Как художник он еще в семнадцать лет сказал все, что должен был сказать, а ведь и в более зрелом возрасте нужно чем-то заниматься. Ему ужасно жаль, что он не может взять с собой кое-кого из своих друзей. Он надеется, Смайли будет вспоминать о нем с теплотой.
В этот момент Смайли хотел сказать, что в таких категориях вообще не станет о нем вспоминать, как, впрочем, и во многих других, но в этом, похоже, не было особого смысла, к тому же у Хейдона снова пошла кровь из носа.
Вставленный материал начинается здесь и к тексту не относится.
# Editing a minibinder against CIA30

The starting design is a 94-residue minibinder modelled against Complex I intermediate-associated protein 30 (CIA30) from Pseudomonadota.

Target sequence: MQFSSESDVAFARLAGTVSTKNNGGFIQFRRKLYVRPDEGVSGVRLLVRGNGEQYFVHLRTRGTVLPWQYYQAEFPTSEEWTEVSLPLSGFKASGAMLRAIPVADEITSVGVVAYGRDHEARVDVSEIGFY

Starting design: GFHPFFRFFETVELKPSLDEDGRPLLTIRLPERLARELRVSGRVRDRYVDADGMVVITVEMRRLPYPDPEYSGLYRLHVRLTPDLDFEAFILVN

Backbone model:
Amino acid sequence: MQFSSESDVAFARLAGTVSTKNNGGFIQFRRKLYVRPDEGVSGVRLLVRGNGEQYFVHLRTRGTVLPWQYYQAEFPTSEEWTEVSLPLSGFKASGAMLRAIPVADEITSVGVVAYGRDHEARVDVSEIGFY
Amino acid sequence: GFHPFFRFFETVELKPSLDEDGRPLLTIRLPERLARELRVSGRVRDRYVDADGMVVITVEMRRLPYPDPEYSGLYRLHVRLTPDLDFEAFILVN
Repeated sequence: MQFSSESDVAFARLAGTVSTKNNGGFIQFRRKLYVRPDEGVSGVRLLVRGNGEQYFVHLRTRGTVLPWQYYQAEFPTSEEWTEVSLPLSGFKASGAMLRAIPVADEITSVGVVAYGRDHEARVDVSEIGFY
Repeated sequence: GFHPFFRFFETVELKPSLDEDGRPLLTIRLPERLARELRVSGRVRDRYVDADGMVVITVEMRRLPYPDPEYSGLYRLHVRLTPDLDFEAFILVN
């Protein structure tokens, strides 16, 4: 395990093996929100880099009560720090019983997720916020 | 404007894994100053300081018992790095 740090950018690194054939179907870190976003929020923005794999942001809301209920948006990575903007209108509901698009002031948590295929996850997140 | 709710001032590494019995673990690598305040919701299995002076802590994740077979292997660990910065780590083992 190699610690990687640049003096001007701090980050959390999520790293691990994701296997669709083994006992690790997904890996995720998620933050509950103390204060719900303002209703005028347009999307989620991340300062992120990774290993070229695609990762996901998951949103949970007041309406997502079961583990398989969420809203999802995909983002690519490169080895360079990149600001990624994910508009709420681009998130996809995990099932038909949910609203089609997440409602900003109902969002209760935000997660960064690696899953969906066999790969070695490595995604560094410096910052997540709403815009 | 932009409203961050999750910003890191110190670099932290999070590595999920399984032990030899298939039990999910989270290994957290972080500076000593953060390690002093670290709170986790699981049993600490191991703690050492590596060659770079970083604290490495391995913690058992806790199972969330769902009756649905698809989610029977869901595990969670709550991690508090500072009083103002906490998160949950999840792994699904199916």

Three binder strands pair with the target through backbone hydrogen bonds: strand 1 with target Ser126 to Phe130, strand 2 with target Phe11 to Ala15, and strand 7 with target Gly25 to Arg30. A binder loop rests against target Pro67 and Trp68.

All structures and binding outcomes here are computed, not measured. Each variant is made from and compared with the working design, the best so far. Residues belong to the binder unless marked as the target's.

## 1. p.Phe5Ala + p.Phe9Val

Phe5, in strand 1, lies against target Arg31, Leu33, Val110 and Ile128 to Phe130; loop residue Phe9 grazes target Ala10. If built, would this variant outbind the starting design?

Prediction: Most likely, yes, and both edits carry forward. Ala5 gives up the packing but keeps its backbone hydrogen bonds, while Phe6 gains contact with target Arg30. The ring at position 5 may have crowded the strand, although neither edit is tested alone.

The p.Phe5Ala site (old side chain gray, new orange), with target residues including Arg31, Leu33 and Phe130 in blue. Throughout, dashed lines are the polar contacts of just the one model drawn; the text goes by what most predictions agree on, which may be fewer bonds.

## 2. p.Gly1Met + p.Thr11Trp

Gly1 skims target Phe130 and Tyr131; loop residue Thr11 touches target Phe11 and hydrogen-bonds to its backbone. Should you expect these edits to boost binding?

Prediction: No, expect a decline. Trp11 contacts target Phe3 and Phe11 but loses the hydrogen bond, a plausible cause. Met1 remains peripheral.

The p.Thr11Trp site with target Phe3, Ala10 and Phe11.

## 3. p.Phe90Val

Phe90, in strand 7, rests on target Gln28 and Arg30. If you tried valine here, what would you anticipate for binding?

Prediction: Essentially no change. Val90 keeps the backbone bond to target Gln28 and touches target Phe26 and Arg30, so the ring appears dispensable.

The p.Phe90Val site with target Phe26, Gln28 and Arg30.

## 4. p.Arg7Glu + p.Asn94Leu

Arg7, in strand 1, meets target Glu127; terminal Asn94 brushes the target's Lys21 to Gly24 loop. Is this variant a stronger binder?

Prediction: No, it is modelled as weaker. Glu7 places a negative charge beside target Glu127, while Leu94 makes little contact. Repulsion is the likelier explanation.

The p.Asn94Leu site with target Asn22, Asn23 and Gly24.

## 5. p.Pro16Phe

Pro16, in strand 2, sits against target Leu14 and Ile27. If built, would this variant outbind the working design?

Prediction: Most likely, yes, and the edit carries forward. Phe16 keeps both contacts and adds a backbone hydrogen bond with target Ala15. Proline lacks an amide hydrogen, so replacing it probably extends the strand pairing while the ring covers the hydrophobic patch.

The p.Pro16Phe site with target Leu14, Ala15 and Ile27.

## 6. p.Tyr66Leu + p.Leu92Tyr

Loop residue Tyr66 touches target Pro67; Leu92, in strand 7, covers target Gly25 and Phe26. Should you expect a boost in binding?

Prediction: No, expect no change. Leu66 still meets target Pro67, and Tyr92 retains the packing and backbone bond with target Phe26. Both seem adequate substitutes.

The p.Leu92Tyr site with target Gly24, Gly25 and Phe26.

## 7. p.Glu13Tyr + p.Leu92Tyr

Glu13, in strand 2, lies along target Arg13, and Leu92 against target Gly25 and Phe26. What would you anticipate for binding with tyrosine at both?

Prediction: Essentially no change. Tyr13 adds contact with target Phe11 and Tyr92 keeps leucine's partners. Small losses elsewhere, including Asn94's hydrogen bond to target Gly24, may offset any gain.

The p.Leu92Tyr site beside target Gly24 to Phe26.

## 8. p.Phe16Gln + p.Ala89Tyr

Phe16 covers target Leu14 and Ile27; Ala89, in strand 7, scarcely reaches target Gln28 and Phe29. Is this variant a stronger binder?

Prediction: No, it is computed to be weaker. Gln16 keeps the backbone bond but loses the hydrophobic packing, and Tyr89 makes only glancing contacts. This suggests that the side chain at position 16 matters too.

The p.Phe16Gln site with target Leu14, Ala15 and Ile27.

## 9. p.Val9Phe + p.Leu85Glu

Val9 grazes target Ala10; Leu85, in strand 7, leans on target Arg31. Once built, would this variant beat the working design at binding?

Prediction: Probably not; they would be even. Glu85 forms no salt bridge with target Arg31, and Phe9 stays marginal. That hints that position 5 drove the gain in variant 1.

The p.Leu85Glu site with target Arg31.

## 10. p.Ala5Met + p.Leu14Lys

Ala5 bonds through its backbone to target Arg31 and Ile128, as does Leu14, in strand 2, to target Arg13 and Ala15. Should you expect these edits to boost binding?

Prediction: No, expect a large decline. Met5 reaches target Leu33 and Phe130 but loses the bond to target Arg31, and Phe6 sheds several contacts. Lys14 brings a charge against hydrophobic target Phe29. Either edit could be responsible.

– Да, кстати, я хотел бы попросить тебя избегать огласки. Майлз Серкомб придает этому большое значение.
Хейдон едва удержался от смеха. Перевернув вверх дном весь Цирк в одиночку, сказал Билл, он совсем не горит желанием повторить этот процесс на публике.
Перед уходом Смайли задал ему вопрос, который все это время не переставал его волновать.
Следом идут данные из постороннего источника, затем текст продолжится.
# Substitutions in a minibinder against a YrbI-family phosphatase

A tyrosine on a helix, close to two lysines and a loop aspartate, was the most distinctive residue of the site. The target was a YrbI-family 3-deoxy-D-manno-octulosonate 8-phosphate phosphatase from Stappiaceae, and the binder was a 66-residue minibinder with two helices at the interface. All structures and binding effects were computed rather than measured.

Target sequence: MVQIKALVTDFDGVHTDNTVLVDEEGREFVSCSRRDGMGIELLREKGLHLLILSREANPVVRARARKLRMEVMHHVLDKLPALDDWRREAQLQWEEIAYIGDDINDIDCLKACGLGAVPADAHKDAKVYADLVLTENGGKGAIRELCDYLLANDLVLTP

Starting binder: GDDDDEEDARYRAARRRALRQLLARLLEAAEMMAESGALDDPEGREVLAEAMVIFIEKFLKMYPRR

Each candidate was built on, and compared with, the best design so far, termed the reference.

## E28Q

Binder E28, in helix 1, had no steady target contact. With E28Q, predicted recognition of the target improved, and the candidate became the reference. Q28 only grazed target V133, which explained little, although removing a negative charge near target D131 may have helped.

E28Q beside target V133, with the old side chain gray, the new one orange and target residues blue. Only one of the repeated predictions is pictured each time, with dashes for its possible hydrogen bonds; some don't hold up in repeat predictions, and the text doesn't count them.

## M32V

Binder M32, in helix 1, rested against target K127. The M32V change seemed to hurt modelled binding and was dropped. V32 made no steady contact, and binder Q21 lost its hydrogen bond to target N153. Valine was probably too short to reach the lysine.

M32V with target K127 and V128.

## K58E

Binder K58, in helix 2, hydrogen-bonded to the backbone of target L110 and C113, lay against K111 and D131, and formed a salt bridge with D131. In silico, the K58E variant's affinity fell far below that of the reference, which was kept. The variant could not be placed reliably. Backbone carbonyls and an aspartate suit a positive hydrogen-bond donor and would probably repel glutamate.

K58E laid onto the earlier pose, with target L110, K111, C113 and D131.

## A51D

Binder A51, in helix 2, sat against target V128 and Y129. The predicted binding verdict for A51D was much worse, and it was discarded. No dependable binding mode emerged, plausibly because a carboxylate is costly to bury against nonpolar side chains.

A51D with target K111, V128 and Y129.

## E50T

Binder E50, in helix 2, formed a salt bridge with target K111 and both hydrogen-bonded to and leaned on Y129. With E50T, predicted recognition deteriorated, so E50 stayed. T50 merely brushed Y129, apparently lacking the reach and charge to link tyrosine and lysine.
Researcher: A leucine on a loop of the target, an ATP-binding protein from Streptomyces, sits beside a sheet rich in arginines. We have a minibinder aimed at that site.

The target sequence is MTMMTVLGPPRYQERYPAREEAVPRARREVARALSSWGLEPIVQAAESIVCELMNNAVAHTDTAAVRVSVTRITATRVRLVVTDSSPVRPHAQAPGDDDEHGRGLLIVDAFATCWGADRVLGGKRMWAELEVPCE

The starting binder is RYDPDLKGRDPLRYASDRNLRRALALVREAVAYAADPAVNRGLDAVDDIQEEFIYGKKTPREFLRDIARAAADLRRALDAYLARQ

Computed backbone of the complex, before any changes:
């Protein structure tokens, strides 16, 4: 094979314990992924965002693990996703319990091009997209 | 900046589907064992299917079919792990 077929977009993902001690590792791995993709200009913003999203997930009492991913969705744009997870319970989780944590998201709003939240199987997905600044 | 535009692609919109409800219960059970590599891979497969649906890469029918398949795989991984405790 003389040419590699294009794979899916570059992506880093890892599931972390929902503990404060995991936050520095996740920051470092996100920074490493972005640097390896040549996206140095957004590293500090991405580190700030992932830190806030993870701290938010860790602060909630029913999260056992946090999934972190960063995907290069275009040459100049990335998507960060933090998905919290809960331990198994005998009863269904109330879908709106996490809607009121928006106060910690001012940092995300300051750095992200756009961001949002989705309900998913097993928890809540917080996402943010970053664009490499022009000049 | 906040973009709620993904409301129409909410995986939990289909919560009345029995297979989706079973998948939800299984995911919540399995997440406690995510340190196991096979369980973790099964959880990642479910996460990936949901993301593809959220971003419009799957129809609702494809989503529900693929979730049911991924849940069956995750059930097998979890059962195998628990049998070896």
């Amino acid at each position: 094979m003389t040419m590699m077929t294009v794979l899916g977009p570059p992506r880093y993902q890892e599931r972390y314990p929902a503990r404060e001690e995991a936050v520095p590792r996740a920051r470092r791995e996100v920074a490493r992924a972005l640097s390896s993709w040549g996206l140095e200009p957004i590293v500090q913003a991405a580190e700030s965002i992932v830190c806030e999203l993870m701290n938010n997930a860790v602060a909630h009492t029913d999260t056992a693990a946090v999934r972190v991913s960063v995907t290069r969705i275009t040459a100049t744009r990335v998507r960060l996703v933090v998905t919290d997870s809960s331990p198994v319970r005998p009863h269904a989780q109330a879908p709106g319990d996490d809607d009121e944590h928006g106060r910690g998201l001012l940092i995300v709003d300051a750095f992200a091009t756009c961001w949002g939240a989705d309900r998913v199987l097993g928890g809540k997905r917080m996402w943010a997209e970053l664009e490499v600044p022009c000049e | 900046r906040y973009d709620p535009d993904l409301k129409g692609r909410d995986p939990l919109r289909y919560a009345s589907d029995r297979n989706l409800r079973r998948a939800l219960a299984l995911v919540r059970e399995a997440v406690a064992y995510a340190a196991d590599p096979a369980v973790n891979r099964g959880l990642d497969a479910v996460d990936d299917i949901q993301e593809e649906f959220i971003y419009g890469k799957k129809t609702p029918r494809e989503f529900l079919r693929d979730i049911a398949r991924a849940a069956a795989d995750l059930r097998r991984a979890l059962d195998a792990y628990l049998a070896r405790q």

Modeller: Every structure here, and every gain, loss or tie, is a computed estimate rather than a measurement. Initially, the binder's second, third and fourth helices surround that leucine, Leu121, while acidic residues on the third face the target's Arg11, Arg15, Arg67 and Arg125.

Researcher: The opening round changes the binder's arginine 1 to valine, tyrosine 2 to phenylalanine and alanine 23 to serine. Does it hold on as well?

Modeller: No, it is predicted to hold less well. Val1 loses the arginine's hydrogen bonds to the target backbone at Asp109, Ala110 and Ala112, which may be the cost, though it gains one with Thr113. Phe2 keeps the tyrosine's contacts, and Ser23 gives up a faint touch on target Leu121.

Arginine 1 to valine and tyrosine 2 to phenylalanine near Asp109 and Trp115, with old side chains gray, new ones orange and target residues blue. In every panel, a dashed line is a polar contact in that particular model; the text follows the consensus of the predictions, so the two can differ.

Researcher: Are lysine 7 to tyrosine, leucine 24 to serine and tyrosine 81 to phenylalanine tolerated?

– Я вынужден буду рассказать все Энн. Может быть, ты хочешь передать ей что-нибудь особенное?
Смысл вопроса не сразу дошел до Хейдона, и ему пришлось переспрашивать.
Сначала ему показалось, что Смайли сказал «Джен», и он никак не мог понять, почему тот вчера не зашел к ней.
– Ах, т в о я Энн, – наконец сказал он так, будто вокруг них было еще с десяток разных Энн. Это была идея Карлы, объяснил он. Карла давно знал, что Смайли представляет самую большую угрозу для «крота» Джералда.
– Он сказал, что ты очень умен.
– Спасибо.
– Но у тебя оставалась эта единственная ценность: Энн. Последняя иллюзия человека, лишенного иллюзий. Он посчитал, что, если всем вокруг станет известно, что я любовник Энн, ты не слишком объективно будешь оценивать другие вещи. – Его глаза, как заметил Смайли, вдруг словно остекленели. Энн называла их оловянными. – Не то чтобы я должен был добиваться этого любой ценой, но, если получится, просто встать в очередь.
Логично?
– Логично, – ответил Смайли.
К примеру, Карла настоял, чтобы в ночь операции «Свидетель» Хейдон во что бы то ни стало предавался с Энн любовным утехам. Так сказать, в качестве подстраховки.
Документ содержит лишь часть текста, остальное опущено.